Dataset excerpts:
━━━━━━━━━━

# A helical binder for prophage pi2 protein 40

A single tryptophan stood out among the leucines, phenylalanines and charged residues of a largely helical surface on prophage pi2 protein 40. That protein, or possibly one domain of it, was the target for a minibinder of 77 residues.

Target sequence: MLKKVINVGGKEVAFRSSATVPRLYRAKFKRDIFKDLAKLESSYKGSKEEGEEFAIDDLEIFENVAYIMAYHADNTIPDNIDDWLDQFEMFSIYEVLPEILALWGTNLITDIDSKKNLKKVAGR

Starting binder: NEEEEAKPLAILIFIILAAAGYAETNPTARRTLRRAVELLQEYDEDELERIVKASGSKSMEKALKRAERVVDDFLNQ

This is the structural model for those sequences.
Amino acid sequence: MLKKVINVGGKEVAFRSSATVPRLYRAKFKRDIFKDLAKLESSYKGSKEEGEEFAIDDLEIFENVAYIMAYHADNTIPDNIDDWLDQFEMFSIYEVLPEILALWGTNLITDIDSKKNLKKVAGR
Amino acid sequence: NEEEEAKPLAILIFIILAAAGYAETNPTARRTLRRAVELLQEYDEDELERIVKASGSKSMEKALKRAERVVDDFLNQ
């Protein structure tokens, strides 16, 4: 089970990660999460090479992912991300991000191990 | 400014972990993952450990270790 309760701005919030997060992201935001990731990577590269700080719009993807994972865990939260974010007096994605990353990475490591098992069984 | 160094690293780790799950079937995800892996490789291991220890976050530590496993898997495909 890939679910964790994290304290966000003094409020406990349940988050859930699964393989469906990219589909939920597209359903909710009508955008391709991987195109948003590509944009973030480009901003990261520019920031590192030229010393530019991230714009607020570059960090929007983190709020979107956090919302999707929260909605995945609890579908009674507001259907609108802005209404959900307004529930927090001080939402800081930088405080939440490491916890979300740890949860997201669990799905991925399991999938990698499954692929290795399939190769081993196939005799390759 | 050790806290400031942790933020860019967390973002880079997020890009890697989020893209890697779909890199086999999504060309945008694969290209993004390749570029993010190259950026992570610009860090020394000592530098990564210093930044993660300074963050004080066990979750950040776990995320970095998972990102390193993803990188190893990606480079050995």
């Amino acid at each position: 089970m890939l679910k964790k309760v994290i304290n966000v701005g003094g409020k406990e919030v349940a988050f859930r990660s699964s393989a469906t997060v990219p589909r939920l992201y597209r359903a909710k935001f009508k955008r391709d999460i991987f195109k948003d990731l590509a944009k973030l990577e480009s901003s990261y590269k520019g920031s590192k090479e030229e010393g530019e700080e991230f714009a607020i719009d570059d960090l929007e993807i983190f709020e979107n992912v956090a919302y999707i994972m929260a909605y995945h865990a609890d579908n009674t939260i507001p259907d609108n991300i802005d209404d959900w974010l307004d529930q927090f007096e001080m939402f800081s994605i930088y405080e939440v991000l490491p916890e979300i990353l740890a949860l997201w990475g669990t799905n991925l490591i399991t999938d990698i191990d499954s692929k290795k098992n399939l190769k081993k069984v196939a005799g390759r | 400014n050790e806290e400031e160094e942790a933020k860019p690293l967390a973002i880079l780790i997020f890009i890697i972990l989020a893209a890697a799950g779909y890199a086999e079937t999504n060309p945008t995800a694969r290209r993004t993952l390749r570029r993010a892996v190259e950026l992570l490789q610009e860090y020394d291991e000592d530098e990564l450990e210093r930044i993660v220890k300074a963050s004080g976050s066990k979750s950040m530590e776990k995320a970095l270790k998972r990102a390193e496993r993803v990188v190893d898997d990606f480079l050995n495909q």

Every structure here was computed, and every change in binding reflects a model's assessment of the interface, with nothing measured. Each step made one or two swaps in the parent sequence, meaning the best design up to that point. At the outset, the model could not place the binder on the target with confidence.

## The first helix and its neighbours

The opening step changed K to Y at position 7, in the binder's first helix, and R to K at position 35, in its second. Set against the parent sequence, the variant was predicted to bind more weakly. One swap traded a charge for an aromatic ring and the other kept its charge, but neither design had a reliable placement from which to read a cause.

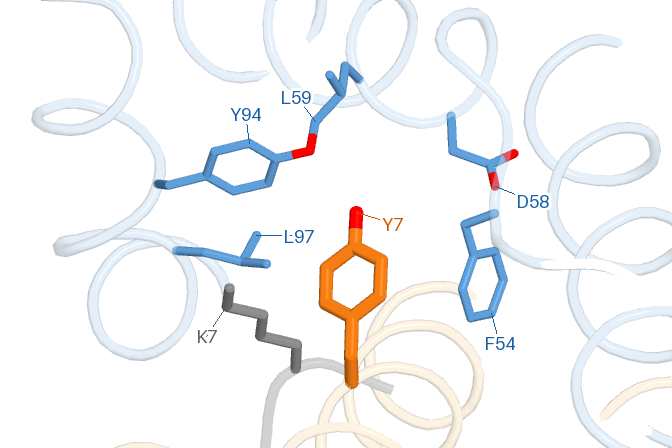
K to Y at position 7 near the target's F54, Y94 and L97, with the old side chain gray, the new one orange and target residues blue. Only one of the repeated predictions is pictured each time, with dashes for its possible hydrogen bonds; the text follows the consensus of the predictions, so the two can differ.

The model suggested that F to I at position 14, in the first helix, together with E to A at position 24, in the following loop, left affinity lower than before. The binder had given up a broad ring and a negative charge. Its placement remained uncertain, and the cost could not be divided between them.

━━━━━━━━━━

▶ **THE TASK**:
Reproduce the span beginning at the line with "## The first helix and its neighbours" and ending at the last line of the entries above, inclusive, exactly as it stands. Exclude the pictures.

▶ **WRITTEN SOLUTION**:
## The first helix and its neighbours

The opening step changed K to Y at position 7, in the binder's first helix, and R to K at position 35, in its second. Set against the parent sequence, the variant was predicted to bind more weakly. One swap traded a charge for an aromatic ring and the other kept its charge, but neither design had a reliable placement from which to read a cause.

K to Y at position 7 near the target's F54, Y94 and L97, with the old side chain gray, the new one orange and target residues blue. Only one of the repeated predictions is pictured each time, with dashes for its possible hydrogen bonds; the text follows the consensus of the predictions, so the two can differ.

The model suggested that F to I at position 14, in the first helix, together with E to A at position 24, in the following loop, left affinity lower than before. The binder had given up a broad ring and a negative charge. Its placement remained uncertain, and the cost could not be divided between them.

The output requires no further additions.